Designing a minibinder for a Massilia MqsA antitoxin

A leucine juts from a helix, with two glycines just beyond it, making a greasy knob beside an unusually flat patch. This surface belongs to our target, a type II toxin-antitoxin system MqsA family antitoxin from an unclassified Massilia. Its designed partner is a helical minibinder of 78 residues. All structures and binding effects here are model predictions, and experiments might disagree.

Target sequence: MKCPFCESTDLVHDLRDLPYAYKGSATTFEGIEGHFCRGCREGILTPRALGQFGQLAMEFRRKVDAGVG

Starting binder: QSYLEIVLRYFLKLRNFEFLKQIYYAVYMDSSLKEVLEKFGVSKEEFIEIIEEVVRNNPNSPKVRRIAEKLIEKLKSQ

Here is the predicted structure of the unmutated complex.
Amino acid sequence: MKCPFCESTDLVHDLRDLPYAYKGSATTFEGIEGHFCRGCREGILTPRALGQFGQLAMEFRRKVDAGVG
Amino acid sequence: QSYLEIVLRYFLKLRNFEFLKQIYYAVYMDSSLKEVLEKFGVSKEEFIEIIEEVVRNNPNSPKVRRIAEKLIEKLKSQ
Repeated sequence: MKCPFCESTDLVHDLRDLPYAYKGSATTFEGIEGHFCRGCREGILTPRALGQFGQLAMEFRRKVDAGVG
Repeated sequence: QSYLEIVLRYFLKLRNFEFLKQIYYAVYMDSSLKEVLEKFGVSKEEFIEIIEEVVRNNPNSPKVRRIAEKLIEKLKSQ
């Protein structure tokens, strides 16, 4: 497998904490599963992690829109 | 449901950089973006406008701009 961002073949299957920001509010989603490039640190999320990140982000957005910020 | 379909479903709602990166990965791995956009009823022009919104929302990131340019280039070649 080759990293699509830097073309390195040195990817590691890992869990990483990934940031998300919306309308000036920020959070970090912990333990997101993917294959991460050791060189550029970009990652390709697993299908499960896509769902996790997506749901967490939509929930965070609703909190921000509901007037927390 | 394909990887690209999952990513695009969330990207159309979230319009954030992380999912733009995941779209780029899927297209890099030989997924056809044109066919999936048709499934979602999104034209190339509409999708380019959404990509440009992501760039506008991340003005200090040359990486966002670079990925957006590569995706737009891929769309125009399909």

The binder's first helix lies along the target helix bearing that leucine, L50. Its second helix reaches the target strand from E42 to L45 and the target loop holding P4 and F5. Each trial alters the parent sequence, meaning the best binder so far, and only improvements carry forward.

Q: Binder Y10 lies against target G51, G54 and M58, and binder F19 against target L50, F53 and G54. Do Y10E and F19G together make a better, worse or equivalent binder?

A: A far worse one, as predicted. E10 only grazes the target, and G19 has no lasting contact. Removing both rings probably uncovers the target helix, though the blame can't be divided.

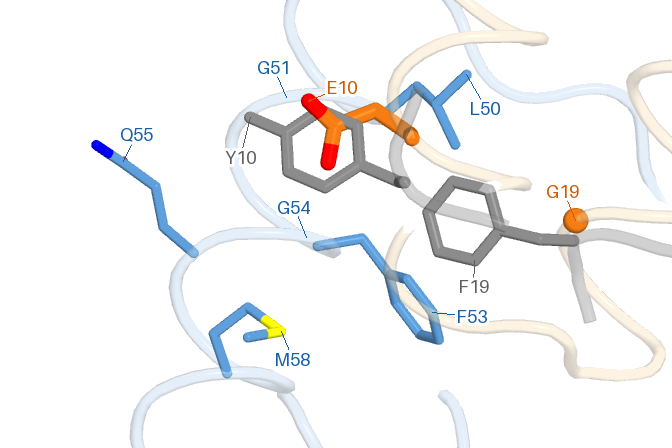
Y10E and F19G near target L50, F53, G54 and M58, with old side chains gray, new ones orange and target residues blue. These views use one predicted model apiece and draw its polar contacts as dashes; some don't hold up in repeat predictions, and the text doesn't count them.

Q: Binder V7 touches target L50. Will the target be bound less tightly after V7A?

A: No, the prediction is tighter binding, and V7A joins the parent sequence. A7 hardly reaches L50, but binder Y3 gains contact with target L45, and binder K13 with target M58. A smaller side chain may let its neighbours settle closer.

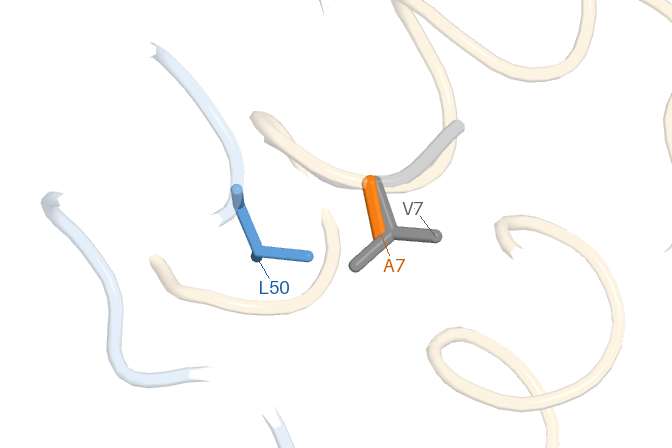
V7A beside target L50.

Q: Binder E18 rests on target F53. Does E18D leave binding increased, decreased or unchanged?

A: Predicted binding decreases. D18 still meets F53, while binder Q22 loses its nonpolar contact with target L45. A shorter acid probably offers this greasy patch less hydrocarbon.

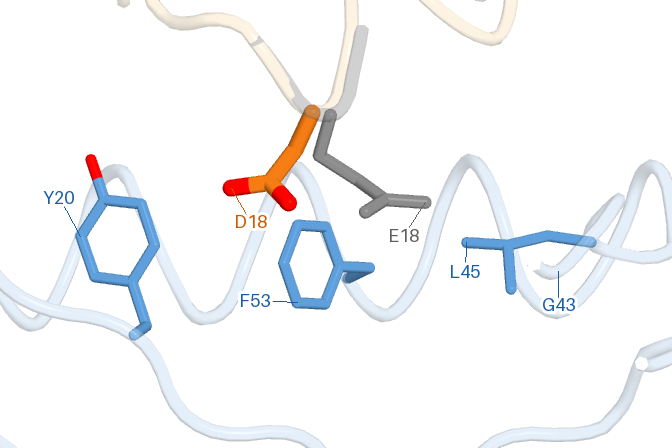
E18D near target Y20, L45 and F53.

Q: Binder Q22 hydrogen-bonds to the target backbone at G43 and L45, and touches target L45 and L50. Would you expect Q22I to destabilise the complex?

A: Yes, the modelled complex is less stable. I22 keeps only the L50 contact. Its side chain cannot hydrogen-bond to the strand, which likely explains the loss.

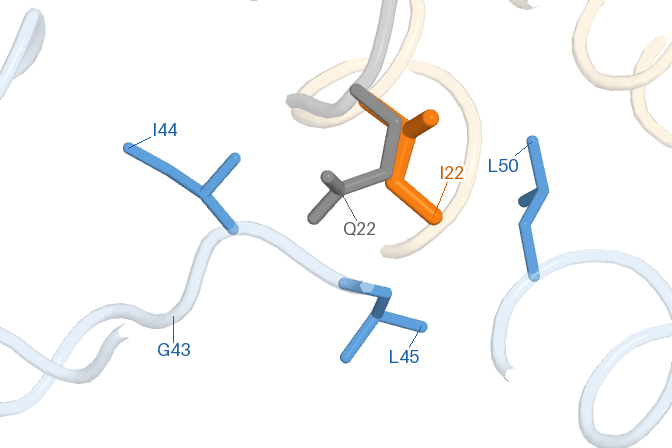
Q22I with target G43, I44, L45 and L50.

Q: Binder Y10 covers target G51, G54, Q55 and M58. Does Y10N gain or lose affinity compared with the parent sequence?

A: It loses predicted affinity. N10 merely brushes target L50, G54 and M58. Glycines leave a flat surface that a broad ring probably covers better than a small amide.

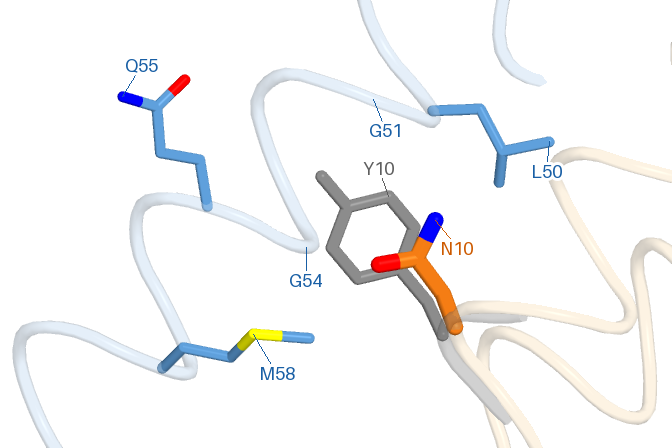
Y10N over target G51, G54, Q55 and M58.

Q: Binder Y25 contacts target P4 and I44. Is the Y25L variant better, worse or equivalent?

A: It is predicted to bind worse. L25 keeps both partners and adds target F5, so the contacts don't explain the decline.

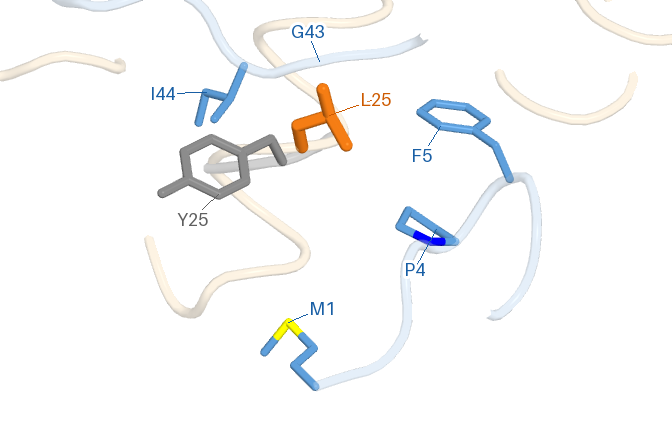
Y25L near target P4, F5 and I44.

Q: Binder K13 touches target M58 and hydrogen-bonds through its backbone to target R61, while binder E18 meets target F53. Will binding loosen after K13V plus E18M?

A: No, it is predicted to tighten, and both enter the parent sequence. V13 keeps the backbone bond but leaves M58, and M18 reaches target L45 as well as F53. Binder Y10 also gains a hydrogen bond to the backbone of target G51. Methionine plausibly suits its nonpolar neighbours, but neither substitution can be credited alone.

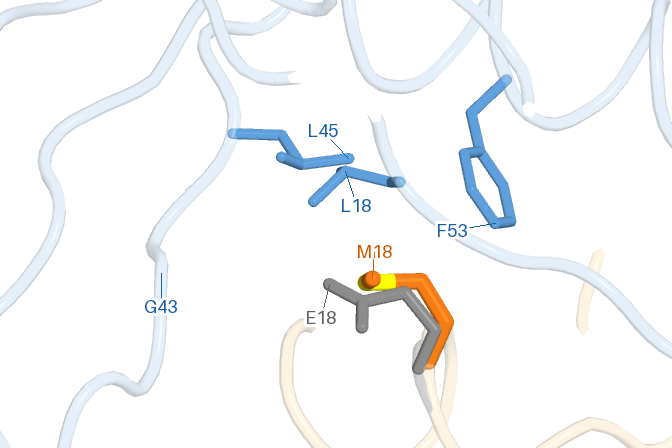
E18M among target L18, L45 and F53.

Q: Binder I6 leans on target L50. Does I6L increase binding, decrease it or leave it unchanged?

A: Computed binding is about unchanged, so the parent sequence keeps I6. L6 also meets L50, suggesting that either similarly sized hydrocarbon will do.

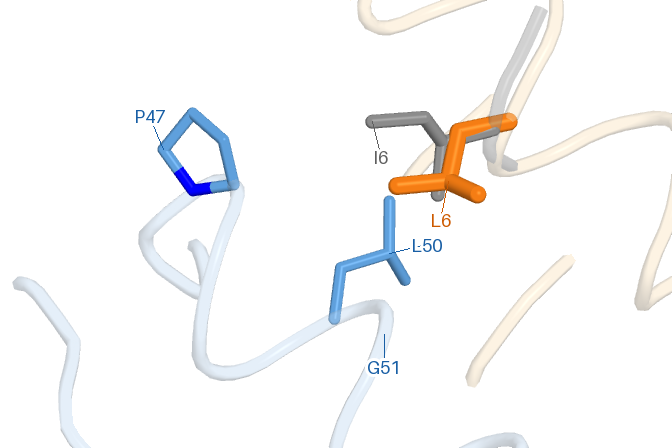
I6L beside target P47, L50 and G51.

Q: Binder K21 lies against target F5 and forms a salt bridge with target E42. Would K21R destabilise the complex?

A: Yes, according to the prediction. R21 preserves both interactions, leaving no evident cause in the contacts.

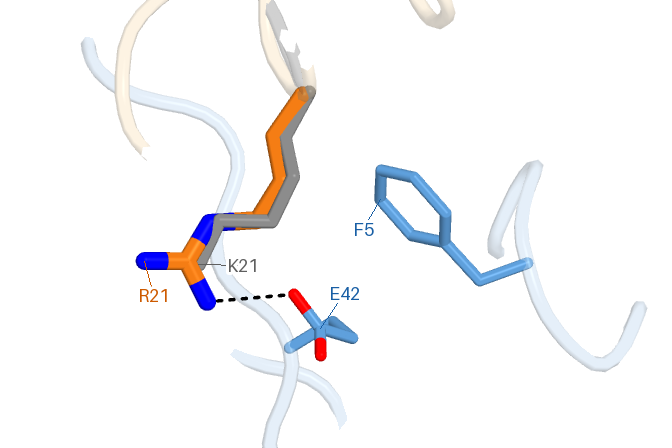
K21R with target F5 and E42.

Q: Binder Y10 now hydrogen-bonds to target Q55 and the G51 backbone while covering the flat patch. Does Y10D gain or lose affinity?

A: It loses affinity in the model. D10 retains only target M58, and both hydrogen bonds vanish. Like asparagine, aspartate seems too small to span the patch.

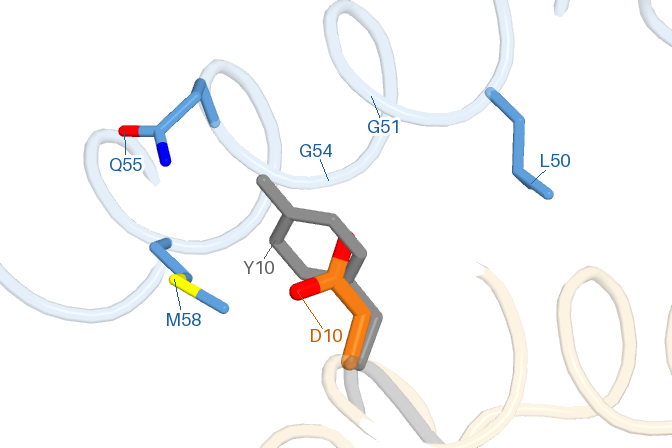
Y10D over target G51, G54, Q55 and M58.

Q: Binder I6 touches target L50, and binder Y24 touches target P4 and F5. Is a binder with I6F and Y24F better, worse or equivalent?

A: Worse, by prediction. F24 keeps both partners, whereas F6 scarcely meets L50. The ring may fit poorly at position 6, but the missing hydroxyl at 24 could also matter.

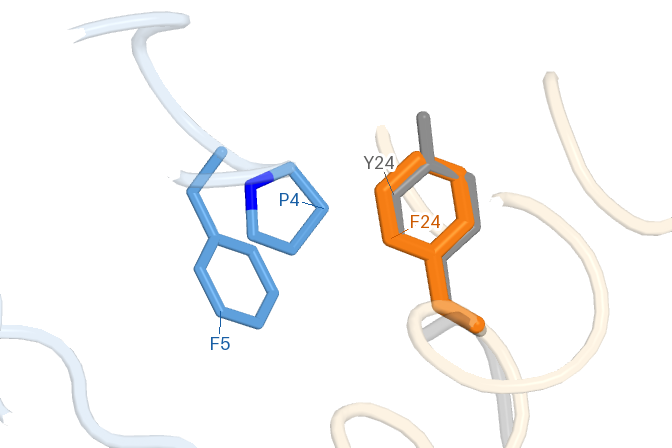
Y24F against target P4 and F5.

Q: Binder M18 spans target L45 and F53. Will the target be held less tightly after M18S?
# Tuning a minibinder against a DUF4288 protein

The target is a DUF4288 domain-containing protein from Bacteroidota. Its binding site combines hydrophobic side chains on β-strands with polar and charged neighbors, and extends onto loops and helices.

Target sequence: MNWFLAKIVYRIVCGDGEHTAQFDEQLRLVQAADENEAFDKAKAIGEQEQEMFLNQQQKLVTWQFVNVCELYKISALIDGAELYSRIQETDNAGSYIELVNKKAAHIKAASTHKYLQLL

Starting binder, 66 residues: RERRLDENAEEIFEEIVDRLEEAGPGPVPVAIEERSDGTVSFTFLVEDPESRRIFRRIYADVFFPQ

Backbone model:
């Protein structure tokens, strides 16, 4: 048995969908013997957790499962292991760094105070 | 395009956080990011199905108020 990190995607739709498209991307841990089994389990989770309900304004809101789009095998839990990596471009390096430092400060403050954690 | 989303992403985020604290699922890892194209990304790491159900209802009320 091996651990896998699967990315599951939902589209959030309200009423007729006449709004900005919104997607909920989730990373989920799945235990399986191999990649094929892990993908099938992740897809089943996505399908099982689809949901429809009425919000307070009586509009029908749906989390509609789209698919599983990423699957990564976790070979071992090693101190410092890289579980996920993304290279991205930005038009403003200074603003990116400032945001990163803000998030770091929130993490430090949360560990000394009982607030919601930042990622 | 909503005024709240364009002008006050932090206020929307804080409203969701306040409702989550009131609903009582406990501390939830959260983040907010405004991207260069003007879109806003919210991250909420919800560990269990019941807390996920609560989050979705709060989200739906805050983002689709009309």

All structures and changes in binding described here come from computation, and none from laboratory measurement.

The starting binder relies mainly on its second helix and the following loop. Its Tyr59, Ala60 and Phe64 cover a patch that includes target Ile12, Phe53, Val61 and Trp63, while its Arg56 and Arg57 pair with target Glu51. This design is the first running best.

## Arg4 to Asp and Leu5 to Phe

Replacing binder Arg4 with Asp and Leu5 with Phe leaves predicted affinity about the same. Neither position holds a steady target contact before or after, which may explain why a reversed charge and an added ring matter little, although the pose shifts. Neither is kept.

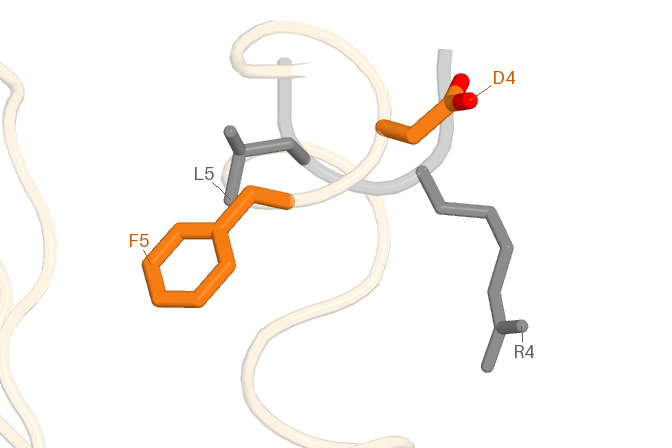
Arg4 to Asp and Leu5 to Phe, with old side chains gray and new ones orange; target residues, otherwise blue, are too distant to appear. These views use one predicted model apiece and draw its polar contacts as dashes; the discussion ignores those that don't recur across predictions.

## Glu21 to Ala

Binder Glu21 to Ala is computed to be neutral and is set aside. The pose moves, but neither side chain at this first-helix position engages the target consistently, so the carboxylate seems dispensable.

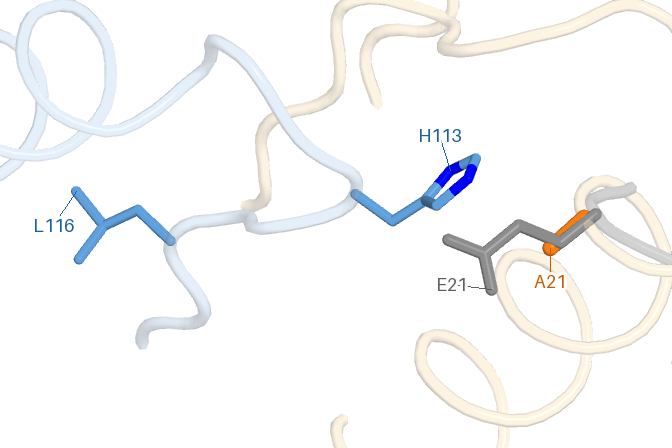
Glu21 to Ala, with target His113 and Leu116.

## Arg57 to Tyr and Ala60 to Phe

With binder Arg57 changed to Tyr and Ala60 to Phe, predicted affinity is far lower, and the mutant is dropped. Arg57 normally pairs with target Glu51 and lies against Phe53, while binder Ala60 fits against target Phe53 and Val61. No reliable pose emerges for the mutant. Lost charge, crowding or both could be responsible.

::::::::::

**Problem details**
What you return must match the lines above from the one with "A: No, it is" through the one with "Q: Binder K21" exactly, with both ends included and the pictures excluded.

**Exercise result**
A: No, it is predicted to tighten, and both enter the parent sequence. V13 keeps the backbone bond but leaves M58, and M18 reaches target L45 as well as F53. Binder Y10 also gains a hydrogen bond to the backbone of target G51. Methionine plausibly suits its nonpolar neighbours, but neither substitution can be credited alone.

E18M among target L18, L45 and F53.

Q: Binder I6 leans on target L50. Does I6L increase binding, decrease it or leave it unchanged?

A: Computed binding is about unchanged, so the parent sequence keeps I6. L6 also meets L50, suggesting that either similarly sized hydrocarbon will do.

I6L beside target P47, L50 and G51.

Q: Binder K21 lies against target F5 and forms a salt bridge with target E42. Would K21R destabilise the complex?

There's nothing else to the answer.